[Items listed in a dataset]
════

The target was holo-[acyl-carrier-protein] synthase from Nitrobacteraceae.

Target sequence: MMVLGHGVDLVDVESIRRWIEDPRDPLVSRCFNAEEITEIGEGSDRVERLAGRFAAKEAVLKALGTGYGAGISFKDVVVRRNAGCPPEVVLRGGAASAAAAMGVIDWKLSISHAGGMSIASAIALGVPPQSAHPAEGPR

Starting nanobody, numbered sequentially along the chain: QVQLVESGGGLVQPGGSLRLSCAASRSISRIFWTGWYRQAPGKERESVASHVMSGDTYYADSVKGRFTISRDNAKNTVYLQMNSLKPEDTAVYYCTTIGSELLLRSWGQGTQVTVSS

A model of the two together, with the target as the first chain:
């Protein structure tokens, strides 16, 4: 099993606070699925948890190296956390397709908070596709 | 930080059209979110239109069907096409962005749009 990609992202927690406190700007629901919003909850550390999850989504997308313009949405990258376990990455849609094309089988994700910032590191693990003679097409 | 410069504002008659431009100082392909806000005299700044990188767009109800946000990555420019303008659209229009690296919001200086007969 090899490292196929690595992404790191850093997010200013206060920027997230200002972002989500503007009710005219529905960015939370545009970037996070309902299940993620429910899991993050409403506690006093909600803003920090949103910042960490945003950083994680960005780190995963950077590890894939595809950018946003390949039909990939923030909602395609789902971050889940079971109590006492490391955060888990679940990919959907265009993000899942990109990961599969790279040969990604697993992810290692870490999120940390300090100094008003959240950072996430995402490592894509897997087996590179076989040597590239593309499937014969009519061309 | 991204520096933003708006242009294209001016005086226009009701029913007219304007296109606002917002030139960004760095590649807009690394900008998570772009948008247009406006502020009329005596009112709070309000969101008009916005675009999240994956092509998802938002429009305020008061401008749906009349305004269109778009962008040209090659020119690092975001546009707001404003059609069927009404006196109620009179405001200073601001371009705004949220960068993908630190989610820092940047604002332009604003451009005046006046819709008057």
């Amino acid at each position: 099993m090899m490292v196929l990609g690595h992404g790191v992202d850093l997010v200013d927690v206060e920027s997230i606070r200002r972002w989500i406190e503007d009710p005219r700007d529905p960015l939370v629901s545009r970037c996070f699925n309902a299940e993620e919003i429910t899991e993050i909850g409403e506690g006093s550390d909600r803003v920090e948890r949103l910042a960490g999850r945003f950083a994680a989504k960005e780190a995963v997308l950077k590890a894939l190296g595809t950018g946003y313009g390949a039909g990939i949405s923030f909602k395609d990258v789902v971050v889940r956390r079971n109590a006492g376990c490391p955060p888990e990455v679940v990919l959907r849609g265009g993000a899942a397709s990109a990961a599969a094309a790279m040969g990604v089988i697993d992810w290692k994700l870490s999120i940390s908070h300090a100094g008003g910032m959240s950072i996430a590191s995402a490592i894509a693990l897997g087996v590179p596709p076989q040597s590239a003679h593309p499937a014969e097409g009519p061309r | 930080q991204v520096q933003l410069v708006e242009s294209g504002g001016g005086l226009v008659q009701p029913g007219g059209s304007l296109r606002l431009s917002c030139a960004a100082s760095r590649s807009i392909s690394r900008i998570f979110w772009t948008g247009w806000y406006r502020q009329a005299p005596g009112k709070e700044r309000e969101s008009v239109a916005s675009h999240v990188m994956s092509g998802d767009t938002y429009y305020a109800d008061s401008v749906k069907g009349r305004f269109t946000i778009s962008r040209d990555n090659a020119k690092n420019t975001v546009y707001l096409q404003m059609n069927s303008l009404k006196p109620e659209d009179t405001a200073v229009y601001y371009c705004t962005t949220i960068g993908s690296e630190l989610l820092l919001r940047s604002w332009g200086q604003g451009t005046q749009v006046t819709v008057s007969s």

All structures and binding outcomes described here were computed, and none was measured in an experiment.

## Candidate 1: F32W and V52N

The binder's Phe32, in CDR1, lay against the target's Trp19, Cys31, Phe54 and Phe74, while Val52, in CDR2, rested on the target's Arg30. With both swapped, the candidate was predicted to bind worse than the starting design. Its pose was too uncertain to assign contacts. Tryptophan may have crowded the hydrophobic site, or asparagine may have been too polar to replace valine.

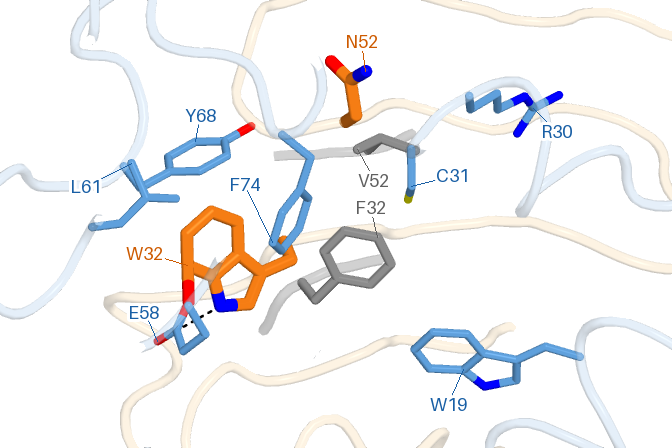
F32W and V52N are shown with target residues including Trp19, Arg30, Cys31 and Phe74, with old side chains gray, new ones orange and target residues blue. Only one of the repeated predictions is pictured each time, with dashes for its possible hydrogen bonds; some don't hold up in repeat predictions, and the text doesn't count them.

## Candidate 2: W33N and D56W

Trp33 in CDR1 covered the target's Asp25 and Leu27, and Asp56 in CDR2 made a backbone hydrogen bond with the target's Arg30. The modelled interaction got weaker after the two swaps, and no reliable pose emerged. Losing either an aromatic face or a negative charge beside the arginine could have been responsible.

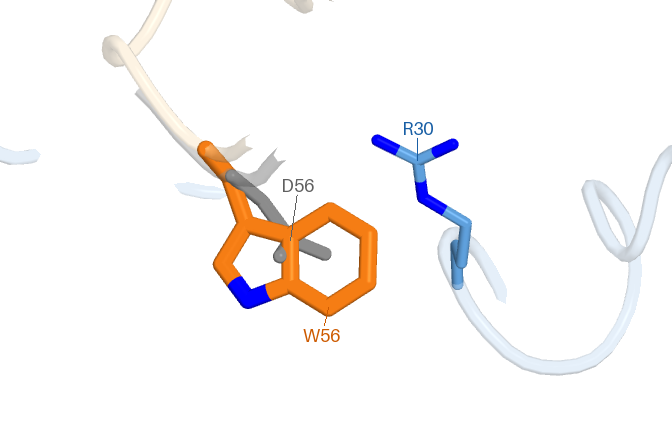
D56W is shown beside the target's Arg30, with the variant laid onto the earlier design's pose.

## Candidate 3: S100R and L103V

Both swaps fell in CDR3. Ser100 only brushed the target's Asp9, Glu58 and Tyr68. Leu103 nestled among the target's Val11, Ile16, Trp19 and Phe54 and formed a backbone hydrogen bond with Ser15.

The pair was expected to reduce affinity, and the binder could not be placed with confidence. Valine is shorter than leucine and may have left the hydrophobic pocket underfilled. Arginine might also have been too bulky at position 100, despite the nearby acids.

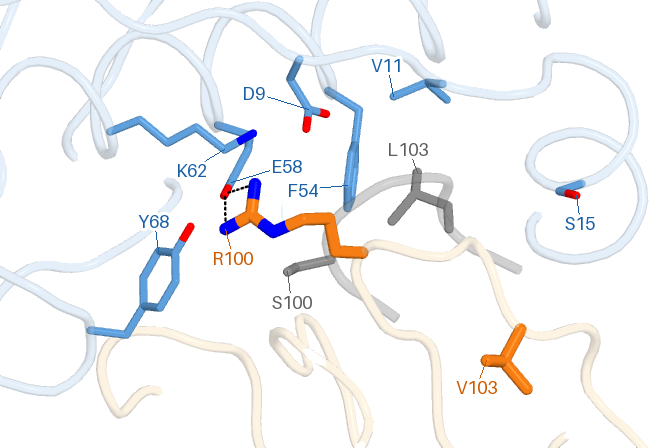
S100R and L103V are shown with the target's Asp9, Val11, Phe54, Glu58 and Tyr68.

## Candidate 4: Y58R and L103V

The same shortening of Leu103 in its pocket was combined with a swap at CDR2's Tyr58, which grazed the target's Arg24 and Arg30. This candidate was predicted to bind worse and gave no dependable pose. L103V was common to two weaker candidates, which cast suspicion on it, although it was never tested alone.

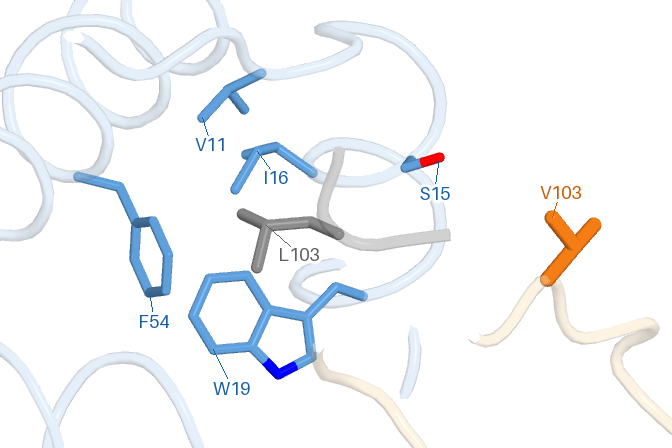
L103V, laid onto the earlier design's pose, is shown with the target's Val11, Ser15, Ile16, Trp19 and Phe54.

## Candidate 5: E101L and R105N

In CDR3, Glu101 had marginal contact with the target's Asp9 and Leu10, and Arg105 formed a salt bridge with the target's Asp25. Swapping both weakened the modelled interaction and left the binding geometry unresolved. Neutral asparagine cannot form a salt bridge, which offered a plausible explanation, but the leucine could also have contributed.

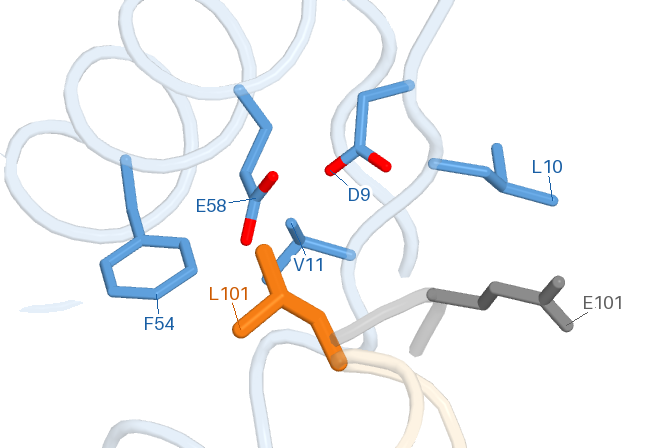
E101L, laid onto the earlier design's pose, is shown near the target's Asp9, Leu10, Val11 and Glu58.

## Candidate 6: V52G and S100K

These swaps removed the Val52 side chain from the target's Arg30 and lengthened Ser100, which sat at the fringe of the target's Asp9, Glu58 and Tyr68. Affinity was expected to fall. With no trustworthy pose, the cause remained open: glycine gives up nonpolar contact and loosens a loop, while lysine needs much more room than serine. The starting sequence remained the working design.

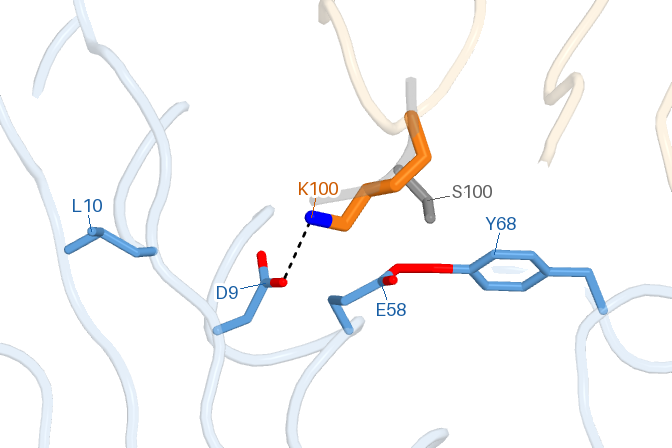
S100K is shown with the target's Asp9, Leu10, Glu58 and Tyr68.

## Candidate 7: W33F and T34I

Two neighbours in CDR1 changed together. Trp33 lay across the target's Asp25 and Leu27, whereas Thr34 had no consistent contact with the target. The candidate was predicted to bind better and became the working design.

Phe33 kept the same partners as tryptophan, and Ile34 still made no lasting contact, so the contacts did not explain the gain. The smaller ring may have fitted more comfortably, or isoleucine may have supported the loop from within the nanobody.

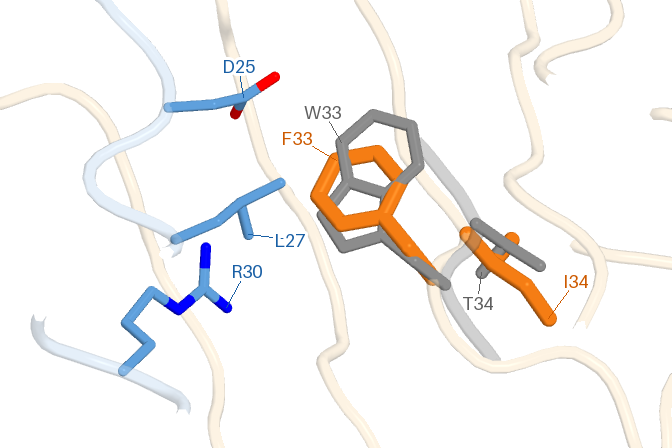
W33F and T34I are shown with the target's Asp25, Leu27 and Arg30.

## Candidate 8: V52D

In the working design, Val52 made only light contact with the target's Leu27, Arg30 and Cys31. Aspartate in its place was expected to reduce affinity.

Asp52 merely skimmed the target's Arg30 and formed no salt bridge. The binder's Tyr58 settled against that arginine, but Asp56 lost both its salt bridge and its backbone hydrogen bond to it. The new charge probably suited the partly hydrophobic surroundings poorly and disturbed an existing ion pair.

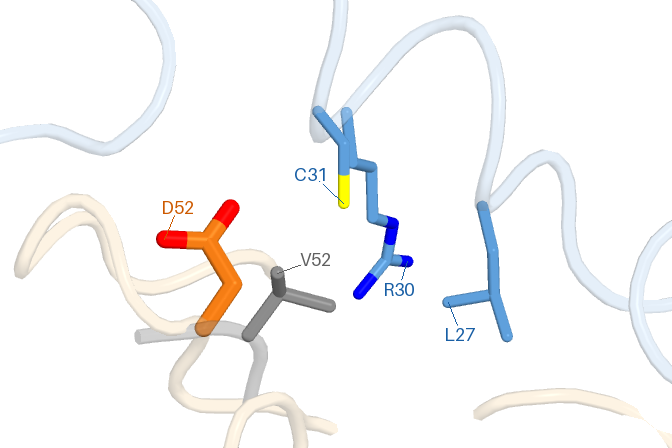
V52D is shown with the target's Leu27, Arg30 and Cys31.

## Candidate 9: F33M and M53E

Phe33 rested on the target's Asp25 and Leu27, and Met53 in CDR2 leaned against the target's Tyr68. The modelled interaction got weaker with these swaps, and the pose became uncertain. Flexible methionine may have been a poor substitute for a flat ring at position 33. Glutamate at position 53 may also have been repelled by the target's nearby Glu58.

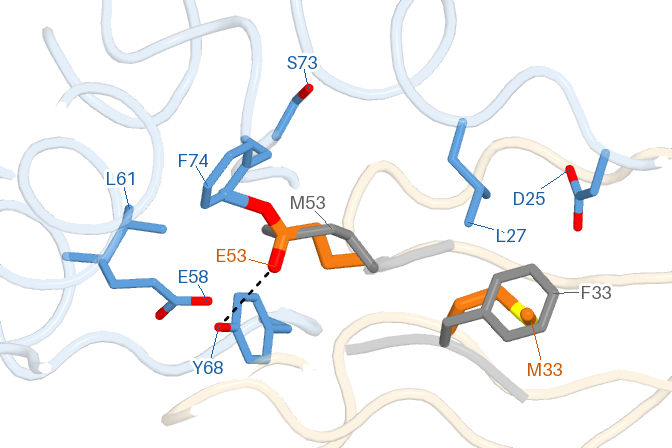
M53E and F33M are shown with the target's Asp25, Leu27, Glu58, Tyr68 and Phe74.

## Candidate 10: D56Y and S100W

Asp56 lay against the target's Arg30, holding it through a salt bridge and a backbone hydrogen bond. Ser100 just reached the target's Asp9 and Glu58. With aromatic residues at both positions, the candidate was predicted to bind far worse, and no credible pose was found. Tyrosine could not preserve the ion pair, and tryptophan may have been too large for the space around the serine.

════

▶ _Exercise brief_
Look through the records and give only the number of lines where the string "more" appears.

▶ _Response_
2